[[ THE INPUT, beginning ]]

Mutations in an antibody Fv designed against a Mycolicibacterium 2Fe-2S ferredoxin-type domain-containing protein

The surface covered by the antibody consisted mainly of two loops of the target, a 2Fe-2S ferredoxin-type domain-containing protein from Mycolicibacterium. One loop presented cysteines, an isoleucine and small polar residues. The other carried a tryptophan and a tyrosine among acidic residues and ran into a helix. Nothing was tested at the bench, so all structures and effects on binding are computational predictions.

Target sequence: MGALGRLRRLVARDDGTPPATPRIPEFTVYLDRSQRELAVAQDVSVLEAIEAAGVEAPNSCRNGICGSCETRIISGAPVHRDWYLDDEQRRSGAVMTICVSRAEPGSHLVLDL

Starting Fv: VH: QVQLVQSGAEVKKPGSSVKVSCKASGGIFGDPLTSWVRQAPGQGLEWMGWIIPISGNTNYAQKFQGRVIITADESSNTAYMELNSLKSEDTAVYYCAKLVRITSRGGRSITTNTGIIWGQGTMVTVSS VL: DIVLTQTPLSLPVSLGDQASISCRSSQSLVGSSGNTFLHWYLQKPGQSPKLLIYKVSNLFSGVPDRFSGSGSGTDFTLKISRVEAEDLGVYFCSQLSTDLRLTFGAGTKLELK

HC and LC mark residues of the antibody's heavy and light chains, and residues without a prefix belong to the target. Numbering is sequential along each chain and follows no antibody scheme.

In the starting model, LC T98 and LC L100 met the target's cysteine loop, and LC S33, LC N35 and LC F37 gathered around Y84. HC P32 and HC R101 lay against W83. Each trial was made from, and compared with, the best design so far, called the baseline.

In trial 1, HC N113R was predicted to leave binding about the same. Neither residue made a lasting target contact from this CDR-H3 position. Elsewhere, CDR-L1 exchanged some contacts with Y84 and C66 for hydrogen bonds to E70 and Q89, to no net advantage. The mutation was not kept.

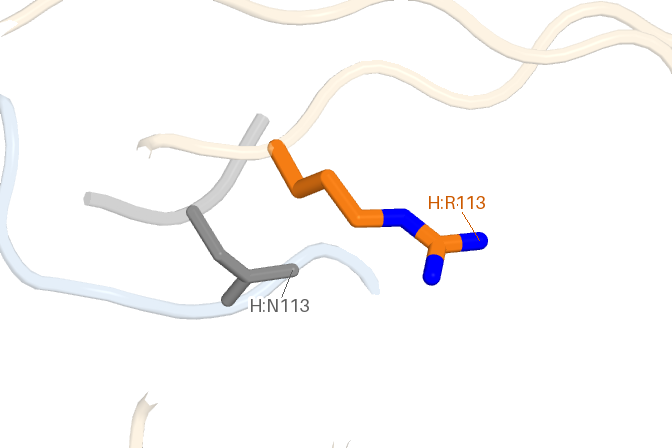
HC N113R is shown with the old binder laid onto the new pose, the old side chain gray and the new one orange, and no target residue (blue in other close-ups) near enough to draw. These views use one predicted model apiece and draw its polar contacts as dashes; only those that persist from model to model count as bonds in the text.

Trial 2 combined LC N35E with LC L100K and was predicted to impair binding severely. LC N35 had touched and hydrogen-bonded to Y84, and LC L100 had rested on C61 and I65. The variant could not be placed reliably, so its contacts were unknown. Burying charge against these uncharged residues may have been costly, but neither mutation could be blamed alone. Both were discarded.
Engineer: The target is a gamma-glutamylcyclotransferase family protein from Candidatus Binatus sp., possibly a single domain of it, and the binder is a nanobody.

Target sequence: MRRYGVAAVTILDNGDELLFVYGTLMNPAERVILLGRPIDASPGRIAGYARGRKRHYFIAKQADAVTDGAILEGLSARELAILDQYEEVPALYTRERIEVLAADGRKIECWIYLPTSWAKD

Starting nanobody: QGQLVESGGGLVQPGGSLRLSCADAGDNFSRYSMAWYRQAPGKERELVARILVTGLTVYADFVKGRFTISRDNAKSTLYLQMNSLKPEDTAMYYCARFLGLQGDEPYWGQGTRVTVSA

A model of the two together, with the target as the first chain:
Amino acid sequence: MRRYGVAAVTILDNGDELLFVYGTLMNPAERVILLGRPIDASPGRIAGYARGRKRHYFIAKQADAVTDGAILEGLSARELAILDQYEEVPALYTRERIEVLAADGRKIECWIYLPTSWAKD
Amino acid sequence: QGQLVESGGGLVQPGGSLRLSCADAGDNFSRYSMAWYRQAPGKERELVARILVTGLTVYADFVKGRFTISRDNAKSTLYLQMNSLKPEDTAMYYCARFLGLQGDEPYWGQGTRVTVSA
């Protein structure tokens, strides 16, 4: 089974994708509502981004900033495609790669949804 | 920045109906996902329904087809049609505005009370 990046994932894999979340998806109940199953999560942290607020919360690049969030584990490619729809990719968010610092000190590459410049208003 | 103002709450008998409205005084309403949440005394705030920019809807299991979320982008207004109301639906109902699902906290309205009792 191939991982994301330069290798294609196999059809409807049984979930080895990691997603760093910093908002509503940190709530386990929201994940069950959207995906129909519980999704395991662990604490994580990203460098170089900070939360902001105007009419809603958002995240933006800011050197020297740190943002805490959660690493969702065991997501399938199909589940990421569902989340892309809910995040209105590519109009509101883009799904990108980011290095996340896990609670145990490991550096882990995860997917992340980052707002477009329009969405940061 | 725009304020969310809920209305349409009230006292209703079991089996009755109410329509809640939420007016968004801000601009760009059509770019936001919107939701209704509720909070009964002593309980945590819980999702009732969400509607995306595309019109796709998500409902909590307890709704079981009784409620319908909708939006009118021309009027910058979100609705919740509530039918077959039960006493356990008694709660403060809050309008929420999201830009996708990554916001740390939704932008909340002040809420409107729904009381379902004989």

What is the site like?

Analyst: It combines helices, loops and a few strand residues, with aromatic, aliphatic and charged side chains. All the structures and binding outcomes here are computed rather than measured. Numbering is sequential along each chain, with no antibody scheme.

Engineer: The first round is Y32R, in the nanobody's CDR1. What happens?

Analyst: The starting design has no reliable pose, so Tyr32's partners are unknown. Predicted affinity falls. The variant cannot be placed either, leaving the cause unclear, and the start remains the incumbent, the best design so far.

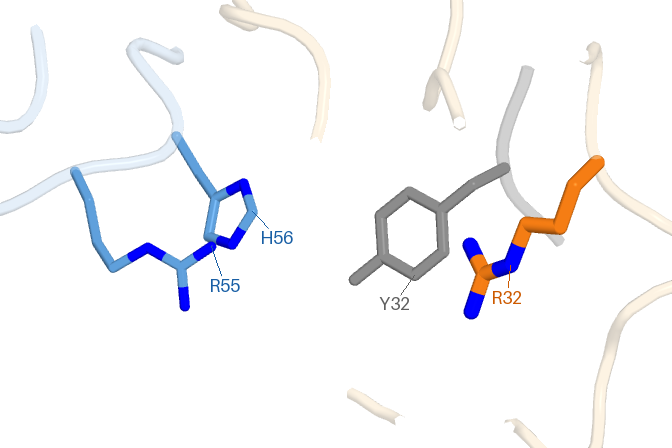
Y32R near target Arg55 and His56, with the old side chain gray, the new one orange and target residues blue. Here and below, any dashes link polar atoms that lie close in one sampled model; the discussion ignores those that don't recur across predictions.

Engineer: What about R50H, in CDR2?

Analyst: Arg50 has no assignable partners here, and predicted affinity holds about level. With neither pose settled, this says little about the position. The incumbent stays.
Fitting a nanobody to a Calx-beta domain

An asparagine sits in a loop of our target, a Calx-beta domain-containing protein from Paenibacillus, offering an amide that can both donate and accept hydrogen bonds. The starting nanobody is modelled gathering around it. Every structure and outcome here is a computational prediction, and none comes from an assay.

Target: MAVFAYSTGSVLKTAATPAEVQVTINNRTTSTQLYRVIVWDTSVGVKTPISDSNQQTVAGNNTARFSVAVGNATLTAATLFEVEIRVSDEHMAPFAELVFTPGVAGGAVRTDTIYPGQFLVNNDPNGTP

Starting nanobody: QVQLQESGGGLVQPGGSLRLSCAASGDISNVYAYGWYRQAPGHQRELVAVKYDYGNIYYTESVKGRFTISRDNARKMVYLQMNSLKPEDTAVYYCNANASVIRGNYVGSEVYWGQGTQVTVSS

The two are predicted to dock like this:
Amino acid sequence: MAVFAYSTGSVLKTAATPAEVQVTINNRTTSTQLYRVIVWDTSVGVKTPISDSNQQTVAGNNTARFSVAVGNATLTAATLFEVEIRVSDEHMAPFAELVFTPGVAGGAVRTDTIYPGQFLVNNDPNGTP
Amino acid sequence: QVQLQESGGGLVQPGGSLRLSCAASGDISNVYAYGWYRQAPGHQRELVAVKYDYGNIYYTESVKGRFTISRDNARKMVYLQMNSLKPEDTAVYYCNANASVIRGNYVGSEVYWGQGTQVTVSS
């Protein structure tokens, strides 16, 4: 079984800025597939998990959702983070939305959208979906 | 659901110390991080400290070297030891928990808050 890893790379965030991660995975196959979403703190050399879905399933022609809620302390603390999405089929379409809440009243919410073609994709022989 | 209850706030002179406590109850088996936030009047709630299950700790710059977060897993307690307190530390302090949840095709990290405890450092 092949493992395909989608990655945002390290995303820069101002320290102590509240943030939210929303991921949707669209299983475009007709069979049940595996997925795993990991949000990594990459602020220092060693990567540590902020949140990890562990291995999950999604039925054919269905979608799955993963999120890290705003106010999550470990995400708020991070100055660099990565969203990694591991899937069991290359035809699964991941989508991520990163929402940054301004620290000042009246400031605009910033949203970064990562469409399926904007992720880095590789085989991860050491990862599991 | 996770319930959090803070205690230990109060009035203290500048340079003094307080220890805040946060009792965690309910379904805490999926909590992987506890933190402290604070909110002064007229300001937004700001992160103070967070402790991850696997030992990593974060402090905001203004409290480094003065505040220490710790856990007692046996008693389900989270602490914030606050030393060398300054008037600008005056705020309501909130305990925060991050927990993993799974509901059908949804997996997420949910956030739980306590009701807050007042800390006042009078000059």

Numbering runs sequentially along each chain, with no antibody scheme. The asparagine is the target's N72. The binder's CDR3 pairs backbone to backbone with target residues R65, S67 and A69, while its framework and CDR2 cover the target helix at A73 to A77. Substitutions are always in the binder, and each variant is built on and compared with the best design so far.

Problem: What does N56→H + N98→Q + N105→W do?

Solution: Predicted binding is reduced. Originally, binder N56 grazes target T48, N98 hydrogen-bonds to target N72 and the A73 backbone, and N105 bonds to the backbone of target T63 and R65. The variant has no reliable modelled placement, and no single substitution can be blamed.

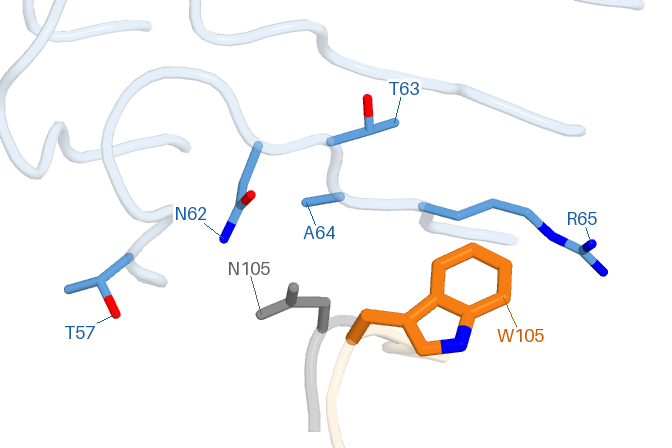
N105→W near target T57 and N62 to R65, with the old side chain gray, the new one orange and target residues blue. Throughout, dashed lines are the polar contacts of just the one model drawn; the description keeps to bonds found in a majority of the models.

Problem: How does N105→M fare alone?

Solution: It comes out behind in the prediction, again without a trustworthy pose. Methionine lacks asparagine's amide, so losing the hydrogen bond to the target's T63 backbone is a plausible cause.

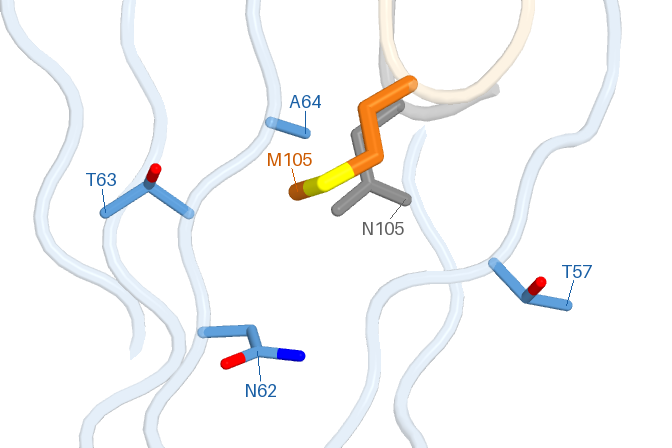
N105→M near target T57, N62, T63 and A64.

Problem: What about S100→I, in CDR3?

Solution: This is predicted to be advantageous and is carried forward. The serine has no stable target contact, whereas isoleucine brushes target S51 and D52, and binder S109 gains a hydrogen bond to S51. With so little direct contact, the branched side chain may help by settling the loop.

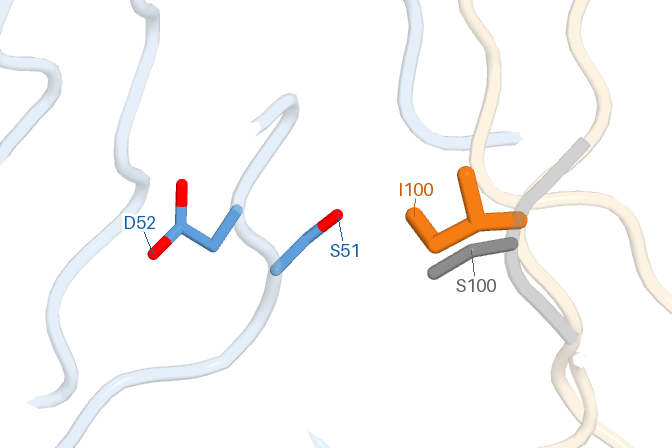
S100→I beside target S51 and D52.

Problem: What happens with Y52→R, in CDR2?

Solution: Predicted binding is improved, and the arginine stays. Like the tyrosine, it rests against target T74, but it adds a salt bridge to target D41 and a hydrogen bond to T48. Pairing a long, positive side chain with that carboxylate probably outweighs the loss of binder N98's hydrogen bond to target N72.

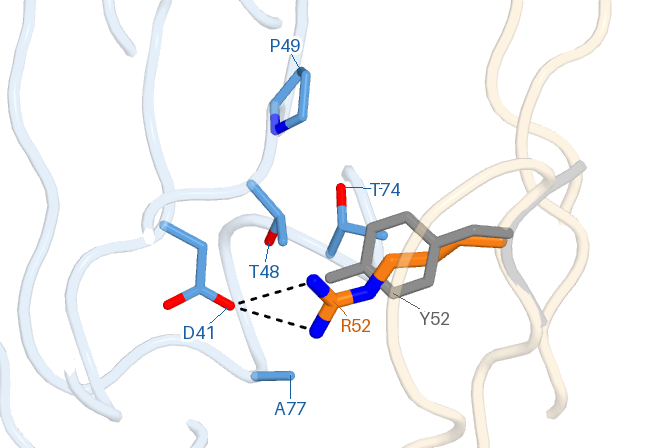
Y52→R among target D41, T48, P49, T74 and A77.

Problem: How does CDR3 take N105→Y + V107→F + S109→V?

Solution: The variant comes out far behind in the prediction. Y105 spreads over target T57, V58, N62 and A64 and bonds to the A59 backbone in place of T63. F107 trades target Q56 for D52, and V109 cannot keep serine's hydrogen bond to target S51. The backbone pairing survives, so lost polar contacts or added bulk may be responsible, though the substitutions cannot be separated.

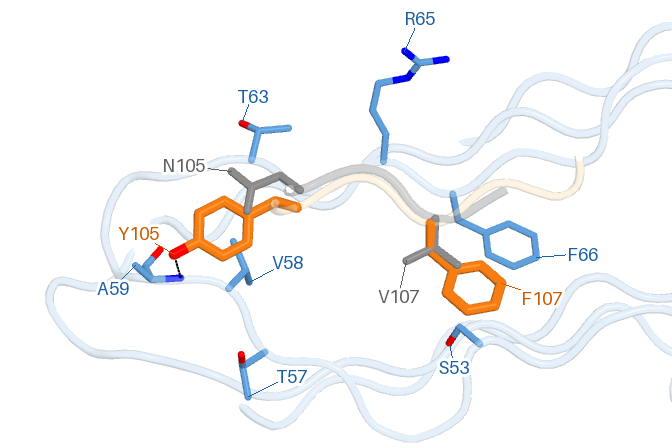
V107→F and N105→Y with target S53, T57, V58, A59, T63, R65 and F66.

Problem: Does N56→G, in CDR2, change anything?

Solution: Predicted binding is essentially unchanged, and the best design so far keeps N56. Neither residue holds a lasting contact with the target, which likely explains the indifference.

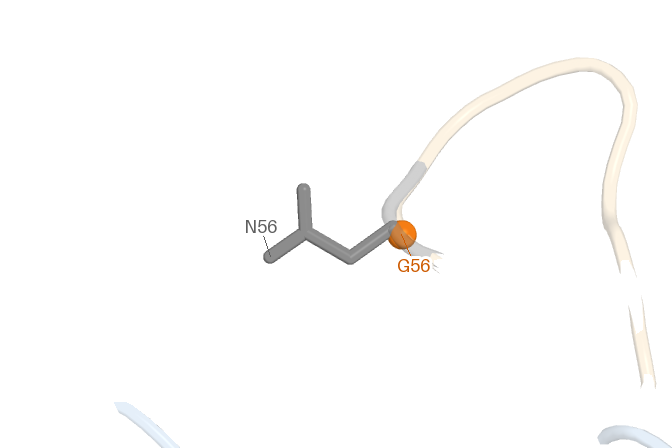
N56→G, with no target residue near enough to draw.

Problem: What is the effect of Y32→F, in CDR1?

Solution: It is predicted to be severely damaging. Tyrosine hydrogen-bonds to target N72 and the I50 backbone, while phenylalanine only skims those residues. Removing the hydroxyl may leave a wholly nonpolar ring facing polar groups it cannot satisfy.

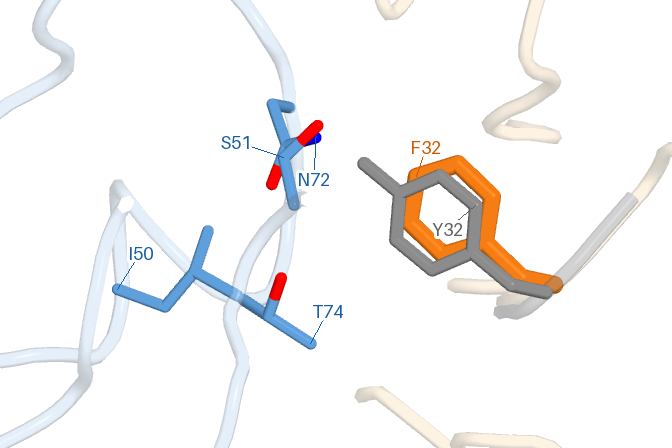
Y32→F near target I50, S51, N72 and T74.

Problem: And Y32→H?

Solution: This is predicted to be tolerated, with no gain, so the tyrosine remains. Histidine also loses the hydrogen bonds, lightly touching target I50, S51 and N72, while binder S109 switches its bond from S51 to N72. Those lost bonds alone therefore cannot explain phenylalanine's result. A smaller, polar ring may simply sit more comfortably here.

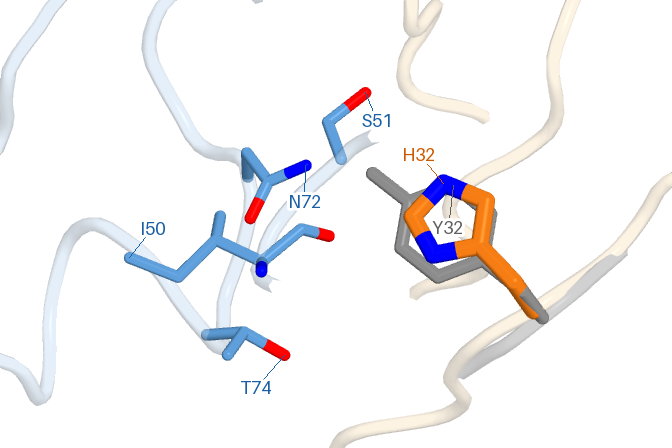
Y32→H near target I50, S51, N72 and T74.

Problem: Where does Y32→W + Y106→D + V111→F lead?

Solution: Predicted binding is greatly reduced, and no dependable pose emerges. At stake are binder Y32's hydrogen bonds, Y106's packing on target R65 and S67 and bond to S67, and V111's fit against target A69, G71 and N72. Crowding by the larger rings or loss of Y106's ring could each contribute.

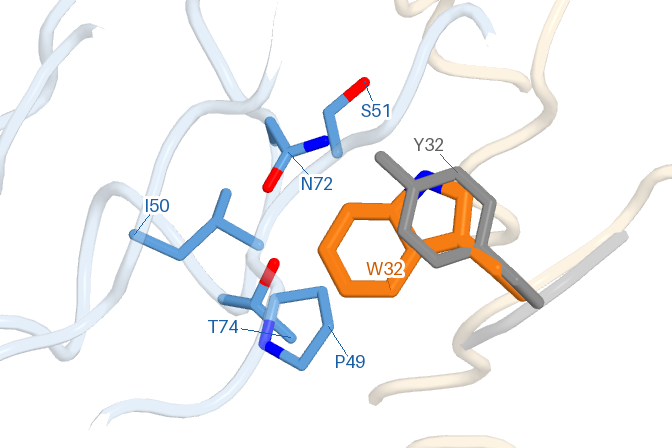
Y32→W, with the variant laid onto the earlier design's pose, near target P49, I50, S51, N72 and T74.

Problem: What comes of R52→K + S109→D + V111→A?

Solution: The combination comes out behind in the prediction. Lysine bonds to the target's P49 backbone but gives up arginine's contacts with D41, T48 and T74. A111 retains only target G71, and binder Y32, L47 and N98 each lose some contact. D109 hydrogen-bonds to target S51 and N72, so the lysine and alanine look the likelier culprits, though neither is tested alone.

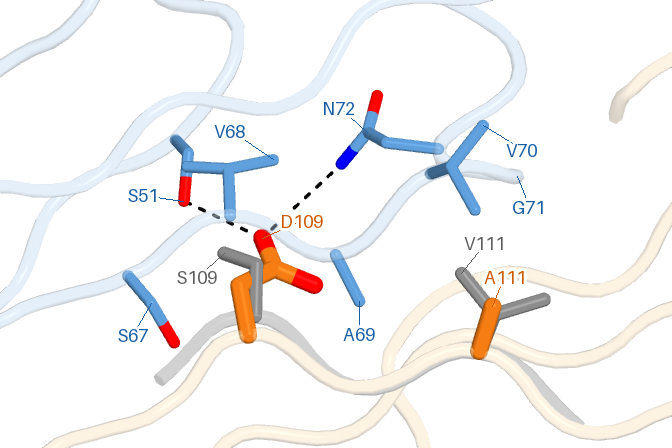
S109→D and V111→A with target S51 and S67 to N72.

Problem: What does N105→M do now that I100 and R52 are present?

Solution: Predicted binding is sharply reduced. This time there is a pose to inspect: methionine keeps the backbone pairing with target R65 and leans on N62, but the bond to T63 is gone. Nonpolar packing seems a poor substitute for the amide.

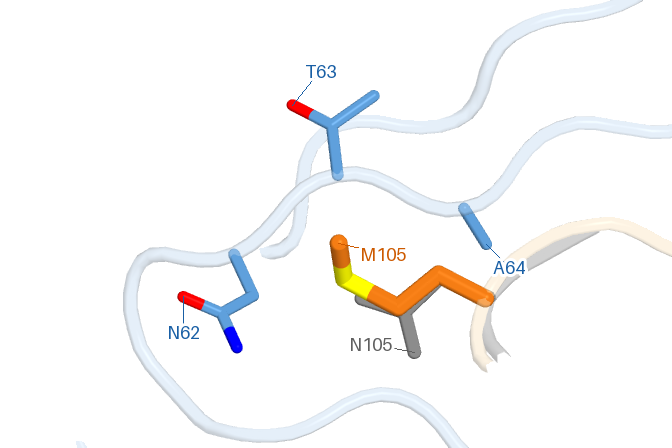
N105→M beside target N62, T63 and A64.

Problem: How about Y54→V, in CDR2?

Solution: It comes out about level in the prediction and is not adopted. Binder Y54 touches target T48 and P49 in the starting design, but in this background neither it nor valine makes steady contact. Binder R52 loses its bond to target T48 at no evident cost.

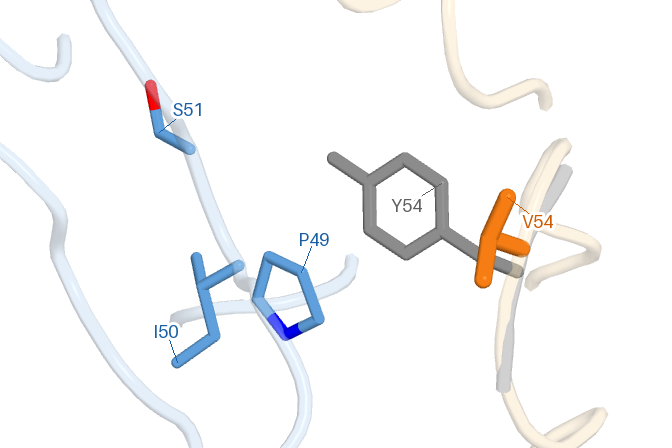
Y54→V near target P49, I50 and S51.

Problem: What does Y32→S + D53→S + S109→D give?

[[ THE INPUT, end ]]

The entries above hold a line with "Problem: What about S100→I, in CDR3?" and a later line with "Solution: This is predicted to be advantageous". Write out exactly those lines and all lines between, nothing more.

Problem: What about S100→I, in CDR3?

Solution: This is predicted to be advantageous and is carried forward. The serine has no stable target contact, whereas isoleucine brushes target S51 and D52, and binder S109 gains a hydrogen bond to S51. With so little direct contact, the branched side chain may help by settling the loop.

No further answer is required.